There were 27 students being quarantined here on Sept. 22 when the new Florida Department of Health rules regarding quarantining went into effect.

“We called those 27 students, saying, ‘Hey parents, if you’re good and they’re not showing symptoms, feel free to send them back to school,’” Moore said.

Under the new rules, a parent will be notified if their child came in close contact with a COVID-19 patient and offered the option of sending their child to school, or keeping them home, Moore said.

“It is a choice being given to parents,” Moore said.

In the past, state Health Department officials in Indian River County decided which students and staff members needed to quarantine for exposure to a COVID-19 patient.

A total of 1,345 students have been quarantined for exposure to someone diagnosed with the virus since the school year started Aug. 10, school district records show.

The DeSantis administration had already given each parent the right to determine whether their child wears a facial covering to school, eliminating the district’s ability to require a doctor’s note for students to opt out.

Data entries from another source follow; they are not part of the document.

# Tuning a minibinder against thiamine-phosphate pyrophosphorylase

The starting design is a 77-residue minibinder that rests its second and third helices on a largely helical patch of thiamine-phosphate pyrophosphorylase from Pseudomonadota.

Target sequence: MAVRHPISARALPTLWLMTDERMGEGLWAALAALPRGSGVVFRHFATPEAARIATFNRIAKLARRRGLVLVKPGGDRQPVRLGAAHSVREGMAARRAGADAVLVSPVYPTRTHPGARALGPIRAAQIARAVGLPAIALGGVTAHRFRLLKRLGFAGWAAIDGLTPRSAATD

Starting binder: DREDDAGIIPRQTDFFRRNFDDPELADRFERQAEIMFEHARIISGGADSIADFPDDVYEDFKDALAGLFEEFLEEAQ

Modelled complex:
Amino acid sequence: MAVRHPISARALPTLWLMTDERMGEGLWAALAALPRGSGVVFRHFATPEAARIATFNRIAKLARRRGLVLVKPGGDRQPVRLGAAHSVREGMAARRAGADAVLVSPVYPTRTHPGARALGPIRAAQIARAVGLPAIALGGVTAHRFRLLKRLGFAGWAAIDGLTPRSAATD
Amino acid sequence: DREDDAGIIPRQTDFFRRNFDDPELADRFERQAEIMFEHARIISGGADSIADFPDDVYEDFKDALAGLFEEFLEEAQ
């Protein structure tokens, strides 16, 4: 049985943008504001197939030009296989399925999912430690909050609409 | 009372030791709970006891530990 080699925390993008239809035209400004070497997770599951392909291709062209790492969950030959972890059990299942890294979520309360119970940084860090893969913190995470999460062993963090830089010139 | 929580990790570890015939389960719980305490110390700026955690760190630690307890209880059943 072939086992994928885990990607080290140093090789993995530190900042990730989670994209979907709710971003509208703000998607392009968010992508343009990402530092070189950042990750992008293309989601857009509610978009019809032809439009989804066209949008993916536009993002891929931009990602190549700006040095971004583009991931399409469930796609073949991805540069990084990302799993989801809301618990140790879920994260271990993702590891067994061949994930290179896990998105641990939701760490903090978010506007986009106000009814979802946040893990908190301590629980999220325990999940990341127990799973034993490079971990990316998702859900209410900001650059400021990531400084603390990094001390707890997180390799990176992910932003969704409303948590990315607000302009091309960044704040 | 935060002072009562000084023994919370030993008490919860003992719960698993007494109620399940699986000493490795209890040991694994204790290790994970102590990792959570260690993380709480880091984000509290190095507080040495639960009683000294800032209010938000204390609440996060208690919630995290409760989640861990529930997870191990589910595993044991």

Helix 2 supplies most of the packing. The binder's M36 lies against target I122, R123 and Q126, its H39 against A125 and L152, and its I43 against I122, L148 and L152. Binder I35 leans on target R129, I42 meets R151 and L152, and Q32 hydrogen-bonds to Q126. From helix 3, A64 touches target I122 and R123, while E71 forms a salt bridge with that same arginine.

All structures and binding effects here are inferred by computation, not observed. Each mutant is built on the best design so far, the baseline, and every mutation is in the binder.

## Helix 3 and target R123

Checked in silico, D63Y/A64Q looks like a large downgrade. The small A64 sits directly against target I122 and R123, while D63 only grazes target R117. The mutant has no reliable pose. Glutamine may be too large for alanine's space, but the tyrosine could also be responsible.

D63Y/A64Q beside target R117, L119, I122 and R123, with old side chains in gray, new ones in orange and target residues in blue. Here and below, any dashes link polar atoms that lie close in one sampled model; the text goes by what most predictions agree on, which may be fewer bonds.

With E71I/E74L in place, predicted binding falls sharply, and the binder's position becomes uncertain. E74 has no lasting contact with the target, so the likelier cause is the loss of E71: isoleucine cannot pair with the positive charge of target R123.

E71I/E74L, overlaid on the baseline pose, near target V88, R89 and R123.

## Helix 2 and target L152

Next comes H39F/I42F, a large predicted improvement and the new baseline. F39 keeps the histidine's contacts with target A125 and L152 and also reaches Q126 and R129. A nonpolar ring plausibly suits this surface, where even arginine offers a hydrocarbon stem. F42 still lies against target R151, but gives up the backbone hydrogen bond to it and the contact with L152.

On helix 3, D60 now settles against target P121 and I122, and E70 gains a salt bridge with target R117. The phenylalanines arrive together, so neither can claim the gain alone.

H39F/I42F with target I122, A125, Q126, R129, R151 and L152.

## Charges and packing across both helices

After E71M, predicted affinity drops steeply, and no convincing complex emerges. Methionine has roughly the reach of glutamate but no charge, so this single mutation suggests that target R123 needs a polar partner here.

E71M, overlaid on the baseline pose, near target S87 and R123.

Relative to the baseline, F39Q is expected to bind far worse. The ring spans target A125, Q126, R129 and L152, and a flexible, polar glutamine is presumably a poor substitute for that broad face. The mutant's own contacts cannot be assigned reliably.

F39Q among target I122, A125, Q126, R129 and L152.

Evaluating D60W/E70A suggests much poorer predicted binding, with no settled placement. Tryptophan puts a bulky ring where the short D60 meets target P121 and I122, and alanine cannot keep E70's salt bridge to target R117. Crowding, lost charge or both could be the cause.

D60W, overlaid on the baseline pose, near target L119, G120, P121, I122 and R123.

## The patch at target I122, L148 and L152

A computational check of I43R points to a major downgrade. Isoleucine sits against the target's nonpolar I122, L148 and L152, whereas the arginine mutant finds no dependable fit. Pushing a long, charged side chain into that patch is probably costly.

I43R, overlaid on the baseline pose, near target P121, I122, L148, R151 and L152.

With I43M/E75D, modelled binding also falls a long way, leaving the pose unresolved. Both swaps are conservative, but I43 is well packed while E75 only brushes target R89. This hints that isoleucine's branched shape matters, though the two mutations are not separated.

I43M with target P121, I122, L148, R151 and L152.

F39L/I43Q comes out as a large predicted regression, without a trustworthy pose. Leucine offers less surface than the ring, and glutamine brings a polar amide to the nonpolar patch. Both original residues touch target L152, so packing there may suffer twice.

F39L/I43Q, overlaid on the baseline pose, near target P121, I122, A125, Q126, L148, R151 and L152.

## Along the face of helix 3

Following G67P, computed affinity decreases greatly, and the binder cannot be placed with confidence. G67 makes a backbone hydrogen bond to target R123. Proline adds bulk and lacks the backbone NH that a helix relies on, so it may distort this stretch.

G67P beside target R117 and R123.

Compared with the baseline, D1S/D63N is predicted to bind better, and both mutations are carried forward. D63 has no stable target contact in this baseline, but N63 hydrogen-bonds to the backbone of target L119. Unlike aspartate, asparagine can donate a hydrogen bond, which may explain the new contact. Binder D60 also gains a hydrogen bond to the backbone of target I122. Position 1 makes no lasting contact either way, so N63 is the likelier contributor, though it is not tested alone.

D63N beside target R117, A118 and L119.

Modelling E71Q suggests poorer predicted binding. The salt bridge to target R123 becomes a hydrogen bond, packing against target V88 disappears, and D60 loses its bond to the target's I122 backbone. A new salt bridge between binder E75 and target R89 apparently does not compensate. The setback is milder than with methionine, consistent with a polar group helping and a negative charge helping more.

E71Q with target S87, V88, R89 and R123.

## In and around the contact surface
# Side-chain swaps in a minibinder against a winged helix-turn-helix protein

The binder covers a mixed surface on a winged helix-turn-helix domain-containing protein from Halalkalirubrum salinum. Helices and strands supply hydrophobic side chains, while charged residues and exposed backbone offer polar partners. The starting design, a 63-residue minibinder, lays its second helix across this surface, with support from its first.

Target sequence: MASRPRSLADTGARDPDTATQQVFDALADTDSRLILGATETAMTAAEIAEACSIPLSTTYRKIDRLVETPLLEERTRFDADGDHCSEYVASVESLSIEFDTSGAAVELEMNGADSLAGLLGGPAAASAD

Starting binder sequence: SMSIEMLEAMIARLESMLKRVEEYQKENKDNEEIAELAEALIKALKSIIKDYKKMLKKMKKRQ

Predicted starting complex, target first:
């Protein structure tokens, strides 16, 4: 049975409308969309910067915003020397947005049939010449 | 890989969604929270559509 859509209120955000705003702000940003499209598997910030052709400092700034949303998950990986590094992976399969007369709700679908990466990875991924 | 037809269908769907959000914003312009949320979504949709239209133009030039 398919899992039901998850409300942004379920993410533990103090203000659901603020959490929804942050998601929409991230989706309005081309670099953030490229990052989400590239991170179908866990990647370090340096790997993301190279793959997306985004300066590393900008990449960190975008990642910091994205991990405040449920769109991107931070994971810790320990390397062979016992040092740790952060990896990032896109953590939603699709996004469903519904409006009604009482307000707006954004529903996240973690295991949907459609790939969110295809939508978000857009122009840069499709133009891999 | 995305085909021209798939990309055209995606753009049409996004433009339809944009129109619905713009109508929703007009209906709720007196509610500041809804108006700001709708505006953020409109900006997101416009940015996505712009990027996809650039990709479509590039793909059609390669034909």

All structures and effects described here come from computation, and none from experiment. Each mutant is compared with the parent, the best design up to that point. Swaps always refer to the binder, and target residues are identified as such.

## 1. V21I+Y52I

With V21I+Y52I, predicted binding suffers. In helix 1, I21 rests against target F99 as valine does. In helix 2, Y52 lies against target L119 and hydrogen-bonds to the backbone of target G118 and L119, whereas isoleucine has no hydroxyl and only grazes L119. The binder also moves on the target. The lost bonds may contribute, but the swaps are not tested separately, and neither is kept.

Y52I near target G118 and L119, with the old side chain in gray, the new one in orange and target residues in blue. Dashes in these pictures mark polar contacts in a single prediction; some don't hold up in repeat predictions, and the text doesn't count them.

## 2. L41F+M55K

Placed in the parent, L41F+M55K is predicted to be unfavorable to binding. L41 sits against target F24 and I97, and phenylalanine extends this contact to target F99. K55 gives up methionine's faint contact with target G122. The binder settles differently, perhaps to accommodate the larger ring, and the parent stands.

Now a parent’s note will be enough to exempt a student from the facemask mandate that goes into effect when 4 percent or more of the school’s pupils are diagnosed with COVID-19.

All 22 public schools were at 4 percent or less on Sept. 24, Moore said.

Previously, a doctor’s note had been required to opt out of the mandatory facemask requirement the district established for schools where 5 percent or more of the population had been diagnosed with COVID-19.

The easing of the facemask and quarantining rules came as cases of COVID-19 dropped in the public schools, district records show.

The school district’s COVID-19 Dashboard reported 49 students were diagnosed with the virus during the week of Sept. 20 through Sept. 26, a decline of about 57 percent compared to the previous week and 70 percent compared to Sept. 6 through Sept. 12.

There were also eight staff members out sick with COVID-19 last week, a decline of 11 percent compared to the previous week and 49 percent compared to Sept. 6 through Sept. 12.

Moore said he believes the district is faring well a month after weathering a COVID-19 outbreak that caused the temporary closing of Beachland and Treasure Coast elementary schools.

“You look across our community as it relates to COVID, we are on a downward trend,” Moore said.

The face mask controversy should be put to rest by the new state rules, Moore said.

Dozens of parents attended School Board meetings during the last two years to complain about the district’s mandatory facemask policy and four filed an unsuccessful lawsuit challenging it.

“We think the masks are in a really good place,” Moore said. “We’re looking forward to really just having, hopefully, God willing, minimal disruption, or conversation, or energy around our face covering requirements.”